On Mon, 19 Oct 2009 00:39:48 GMT, Wayne Boatwright
wrote:

On Sun 18 Oct 2009 11:01:34a, Mark Lloyd told us...

On Sun, 18 Oct 2009 08:27:08 -0400, aemeijers

wrote:
[snip]

Don't know if it is actually bad for the eyes or not, but it does
probably reduce bumped shins when you get up to run to the can during
commercials. I usually just leave the light at the far end of the
kitchen turned on.
And the light makes it harder to accidentally step on a cat. They're
something like the other things you can bump into, but are mobile and
can be found in unexpected places.

I keep a string of green LED holiday lights on all the time.

BTW, some of the lights (some in each series) have gone out over time,
but others are still lit. That's strange.
Actually, not at all strange.

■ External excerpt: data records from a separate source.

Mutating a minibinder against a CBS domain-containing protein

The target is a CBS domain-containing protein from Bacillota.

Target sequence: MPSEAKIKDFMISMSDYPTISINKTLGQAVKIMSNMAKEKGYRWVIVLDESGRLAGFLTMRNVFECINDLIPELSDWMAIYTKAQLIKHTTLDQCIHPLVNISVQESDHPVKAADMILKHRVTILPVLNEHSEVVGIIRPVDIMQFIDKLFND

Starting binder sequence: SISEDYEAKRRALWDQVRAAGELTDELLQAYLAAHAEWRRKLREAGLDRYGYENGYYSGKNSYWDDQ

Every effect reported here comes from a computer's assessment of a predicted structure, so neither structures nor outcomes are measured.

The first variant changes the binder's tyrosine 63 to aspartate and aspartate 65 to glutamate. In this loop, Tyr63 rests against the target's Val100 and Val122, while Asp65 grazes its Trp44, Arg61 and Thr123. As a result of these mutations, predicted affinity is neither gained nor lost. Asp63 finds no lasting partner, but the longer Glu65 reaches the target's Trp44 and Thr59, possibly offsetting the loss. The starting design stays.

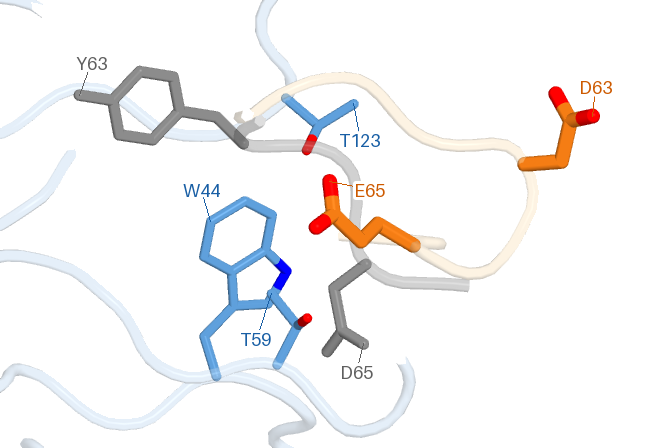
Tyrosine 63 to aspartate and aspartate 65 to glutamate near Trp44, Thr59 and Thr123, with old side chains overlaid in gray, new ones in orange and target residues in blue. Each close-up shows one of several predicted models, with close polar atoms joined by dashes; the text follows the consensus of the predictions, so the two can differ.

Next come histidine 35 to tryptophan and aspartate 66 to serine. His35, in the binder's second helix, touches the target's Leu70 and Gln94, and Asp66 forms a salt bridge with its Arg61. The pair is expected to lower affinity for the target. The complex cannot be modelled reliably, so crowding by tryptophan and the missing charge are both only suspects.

Typically these lights are wired in

series,
but the bulbs are designed to fuse the filament together when they burn

out
so that the circuit is still completed.

LEDs don't have filaments, but semiconductor junctions.


Yup, I missed that on first reading. However, there must be something in
the circuit that insures continuity when the led fails.


I don't have one to look at, but there is a good chance they are all
wired parallel and each LED has a resistor built in or added.